Either a primary care doctor, a geneticist, specialist, or nurse practitioner can order a genetic test. The blood or tissue sample is collected and sent to a laboratory that specializes in genetic testing, where technicians evaluate the sample for specific changes in chromosomes, DNA, or proteins.
Generally, it takes several weeks for test results. The laboratory will send a report to your clinician or, if requested, directly to you.
It is critical that you understand what a particular genetic test means — the benefits, barriers, and potential consequences — both before and after testing. This process is called informed consent.
What Can Be Assessed With a Genetic Test?
Currently, there are more than 2,000 genetic tests, and many more in development. There are a number of reasons your doctor might recommend a genetic test: Maybe you have a genetic condition that runs in your family or a certain type of cancer that has occurred in close relatives, or you may be predisposed to a particular genetic condition because of your ethnic background.
In many ways, a genetic test can provide relief. It can give you an accurate diagnosis to help you make informed decisions about how to manage your health. It can also determine if you’re at risk for developing certain conditions. For example, you can find out if your family history of cancer is due to an inherited gene mutation.
Since genetic conditions often run in families, knowing you have an increased risk for a particular condition may help you and your relatives take preventive measures, particularly when it comes to having children. And when you do have a child, newborn screening can identify conditions that may affect your child’s long-term health, so treatment can be started as soon as possible.
Does Genetic Testing Make Sense for You?
Depending on your situation, genetic testing has both positives and negatives. It’s helpful to learn that you or a family member has or is at risk for a condition, but it can also cause anxiety and fear. Is there a way to prevent or treat the condition? Will health insurance cover the cost? Genetic screening is a helpful tool, but you have to be ready for the results.
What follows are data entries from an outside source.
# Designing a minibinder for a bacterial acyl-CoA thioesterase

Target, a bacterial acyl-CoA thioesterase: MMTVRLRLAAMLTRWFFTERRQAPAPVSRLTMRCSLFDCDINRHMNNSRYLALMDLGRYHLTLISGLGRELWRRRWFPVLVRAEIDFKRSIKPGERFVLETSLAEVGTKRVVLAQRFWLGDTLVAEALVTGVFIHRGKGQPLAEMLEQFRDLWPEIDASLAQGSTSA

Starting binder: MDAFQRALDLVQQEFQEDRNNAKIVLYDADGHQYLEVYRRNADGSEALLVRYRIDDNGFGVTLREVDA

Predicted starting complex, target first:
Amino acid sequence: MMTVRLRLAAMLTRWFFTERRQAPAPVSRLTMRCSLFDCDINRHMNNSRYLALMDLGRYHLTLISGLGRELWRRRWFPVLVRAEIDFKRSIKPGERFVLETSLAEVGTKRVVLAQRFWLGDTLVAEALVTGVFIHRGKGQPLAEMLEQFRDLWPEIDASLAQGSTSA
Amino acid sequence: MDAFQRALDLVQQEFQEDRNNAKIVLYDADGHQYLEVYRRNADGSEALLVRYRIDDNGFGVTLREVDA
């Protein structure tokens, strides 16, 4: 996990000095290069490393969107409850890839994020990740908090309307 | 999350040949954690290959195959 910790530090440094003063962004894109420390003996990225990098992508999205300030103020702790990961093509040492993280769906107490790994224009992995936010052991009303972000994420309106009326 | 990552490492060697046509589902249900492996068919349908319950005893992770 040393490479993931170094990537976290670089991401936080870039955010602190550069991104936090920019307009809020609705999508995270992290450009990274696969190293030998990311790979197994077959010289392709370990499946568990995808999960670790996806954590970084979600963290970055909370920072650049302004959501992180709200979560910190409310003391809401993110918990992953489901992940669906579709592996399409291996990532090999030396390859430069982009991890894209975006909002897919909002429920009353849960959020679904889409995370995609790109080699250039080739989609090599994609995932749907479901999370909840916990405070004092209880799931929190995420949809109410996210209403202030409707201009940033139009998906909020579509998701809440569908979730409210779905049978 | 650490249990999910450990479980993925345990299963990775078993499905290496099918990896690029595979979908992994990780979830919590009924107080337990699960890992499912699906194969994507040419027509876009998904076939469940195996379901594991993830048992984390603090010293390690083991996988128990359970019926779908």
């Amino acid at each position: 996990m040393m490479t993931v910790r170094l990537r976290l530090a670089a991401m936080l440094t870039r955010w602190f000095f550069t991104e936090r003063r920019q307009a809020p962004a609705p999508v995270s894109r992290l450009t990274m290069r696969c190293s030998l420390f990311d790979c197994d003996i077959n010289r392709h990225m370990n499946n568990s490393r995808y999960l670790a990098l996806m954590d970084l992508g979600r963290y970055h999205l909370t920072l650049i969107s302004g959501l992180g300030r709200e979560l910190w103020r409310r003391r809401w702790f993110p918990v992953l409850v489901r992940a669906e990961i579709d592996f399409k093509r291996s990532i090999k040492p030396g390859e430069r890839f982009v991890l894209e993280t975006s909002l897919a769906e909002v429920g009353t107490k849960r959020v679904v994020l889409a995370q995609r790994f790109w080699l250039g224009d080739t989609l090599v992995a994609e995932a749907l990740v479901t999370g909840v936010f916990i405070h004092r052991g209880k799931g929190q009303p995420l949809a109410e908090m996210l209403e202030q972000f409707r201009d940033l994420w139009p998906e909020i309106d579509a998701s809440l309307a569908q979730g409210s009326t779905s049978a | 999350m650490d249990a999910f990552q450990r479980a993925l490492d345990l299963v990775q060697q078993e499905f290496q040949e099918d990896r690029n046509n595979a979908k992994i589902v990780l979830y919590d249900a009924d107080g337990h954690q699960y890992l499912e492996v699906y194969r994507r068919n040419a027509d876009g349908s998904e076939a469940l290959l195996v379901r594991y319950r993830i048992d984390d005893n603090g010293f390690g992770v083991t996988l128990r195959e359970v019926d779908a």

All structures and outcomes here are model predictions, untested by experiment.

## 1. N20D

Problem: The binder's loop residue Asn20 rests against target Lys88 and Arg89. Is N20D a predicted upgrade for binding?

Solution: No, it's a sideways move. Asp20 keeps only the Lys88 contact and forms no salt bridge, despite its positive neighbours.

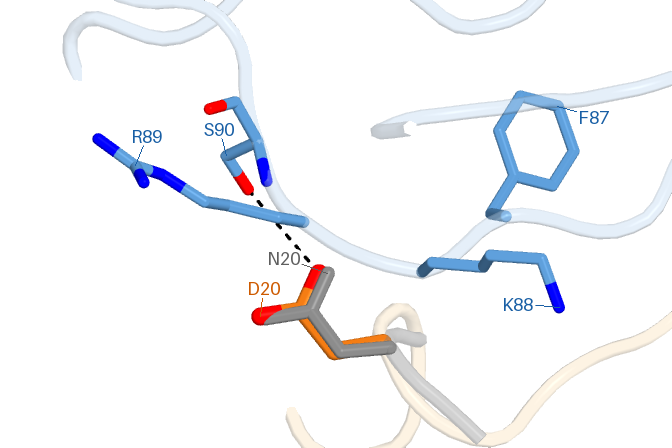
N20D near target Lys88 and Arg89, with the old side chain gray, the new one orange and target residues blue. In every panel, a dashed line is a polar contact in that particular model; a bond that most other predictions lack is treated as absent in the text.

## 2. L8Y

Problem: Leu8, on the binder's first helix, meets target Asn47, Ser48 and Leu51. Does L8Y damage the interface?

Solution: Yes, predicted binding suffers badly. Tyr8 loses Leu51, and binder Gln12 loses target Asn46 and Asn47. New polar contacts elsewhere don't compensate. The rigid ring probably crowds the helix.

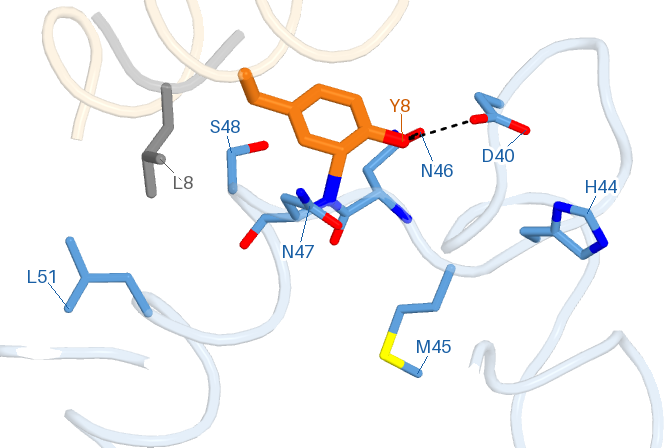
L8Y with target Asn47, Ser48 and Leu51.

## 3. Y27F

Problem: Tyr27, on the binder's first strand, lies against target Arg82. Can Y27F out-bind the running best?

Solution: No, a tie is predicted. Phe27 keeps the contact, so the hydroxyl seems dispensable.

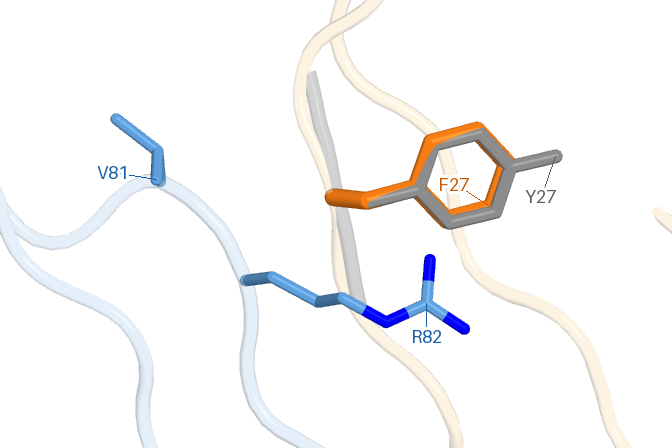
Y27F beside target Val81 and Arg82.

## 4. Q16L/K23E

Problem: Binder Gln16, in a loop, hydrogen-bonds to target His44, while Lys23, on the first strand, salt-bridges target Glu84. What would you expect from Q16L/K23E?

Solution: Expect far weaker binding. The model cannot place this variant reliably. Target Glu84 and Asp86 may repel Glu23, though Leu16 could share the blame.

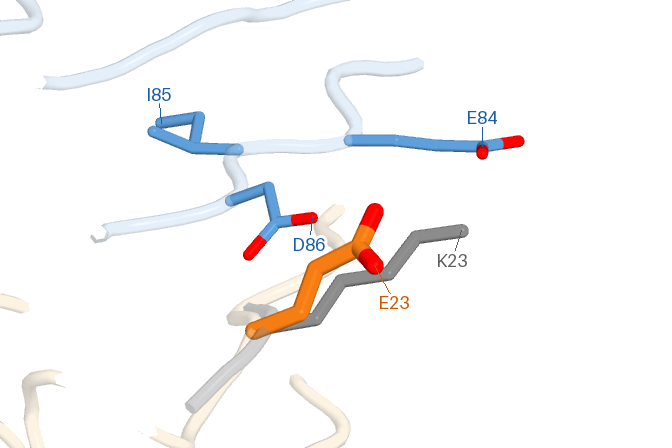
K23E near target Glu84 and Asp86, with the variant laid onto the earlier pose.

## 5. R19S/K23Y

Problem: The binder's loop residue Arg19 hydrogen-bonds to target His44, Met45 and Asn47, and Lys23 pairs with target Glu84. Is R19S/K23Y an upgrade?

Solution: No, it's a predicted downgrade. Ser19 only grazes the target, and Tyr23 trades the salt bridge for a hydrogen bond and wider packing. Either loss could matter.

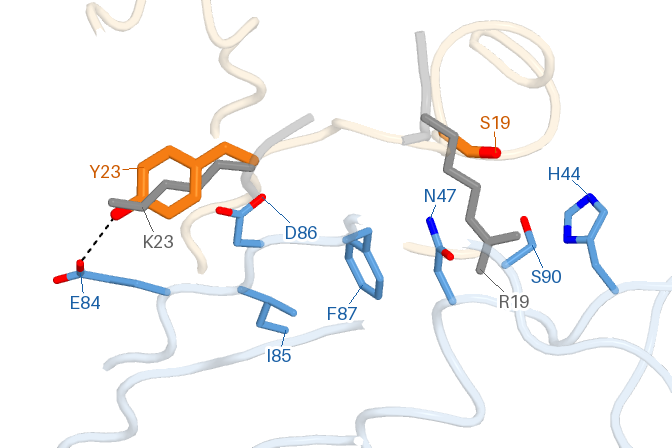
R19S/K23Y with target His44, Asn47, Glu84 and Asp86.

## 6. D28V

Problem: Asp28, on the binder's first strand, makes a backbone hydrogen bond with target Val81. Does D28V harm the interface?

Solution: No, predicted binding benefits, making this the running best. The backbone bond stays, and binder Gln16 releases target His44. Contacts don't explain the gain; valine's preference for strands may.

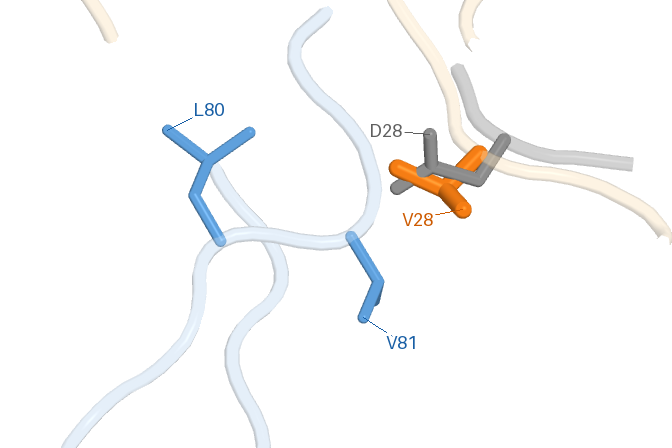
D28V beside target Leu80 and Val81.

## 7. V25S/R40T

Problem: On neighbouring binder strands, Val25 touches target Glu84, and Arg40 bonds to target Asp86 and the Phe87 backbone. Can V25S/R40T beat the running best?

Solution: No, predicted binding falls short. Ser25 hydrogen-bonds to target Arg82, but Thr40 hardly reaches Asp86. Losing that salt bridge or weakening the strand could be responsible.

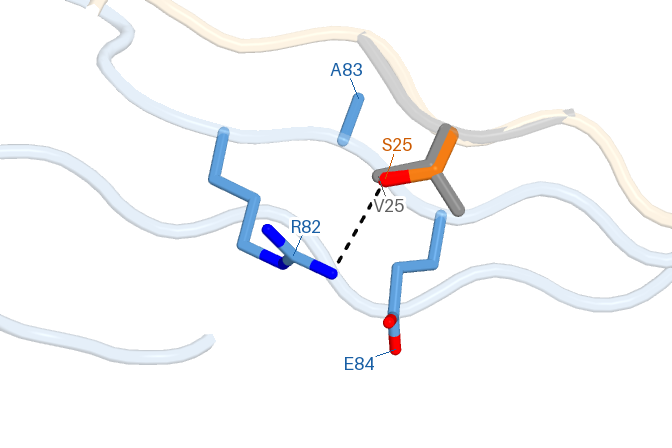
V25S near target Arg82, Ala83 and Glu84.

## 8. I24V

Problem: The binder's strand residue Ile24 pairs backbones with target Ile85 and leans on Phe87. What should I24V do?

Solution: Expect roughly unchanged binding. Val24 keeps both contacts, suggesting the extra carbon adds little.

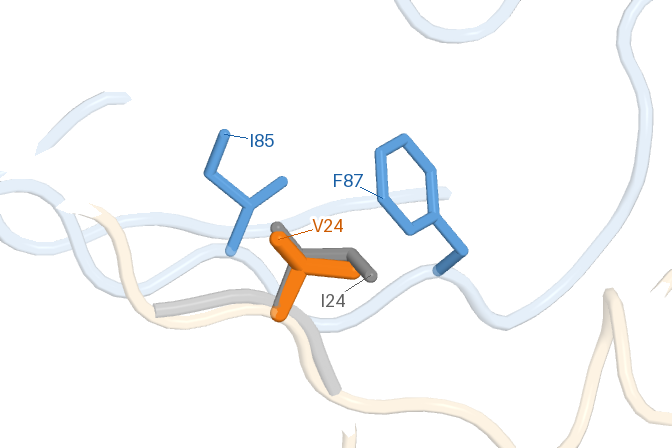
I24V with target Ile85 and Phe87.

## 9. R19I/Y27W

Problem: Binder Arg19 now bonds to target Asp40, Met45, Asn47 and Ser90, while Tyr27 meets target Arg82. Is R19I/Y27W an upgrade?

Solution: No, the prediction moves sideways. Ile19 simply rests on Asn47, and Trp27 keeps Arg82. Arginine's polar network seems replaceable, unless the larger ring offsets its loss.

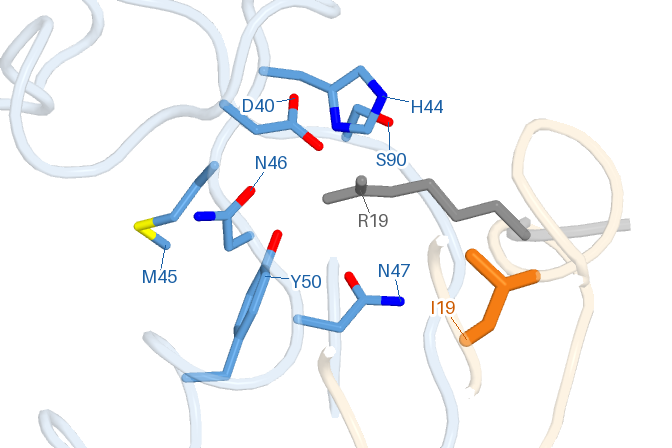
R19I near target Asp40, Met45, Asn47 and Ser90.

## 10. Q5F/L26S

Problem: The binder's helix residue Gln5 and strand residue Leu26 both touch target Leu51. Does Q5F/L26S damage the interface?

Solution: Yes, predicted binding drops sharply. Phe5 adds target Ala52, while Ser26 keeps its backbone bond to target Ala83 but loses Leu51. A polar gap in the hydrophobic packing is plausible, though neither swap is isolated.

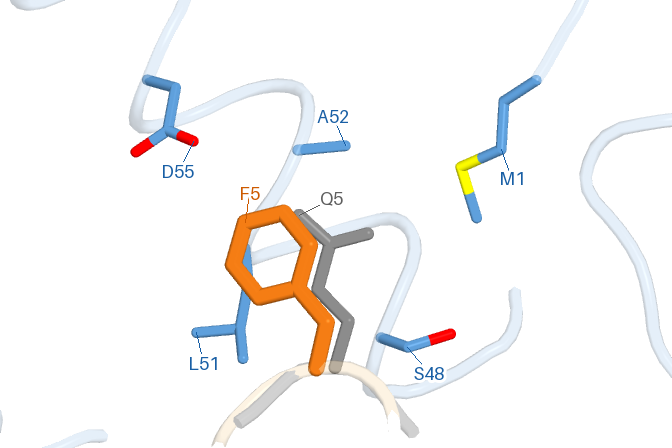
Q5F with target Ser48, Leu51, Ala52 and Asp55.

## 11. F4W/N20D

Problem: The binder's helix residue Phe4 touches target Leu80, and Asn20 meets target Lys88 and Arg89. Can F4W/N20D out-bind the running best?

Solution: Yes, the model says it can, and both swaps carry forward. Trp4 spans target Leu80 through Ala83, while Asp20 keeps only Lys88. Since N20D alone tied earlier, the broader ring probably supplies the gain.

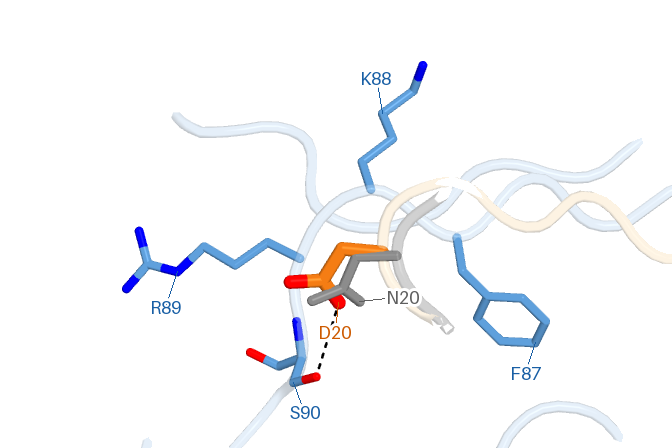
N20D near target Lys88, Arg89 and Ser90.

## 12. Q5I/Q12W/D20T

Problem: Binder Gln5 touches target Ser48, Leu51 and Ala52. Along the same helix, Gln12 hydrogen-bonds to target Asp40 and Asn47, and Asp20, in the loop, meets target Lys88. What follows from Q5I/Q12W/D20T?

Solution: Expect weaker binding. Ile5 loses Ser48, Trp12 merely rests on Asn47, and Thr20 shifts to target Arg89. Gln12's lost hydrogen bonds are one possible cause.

Remember, genetic tests can’t tell you everything. They have limitations. A positive result may not mean you have the disease, and it can’t predict the severity of the symptoms if you do. That’s why it’s important to speak to a genetic professional before you make any decisions. They can guide you, inform you about the pros and cons of certain tests, and help you cope with the emotional and ethical factors associated with genetic testing.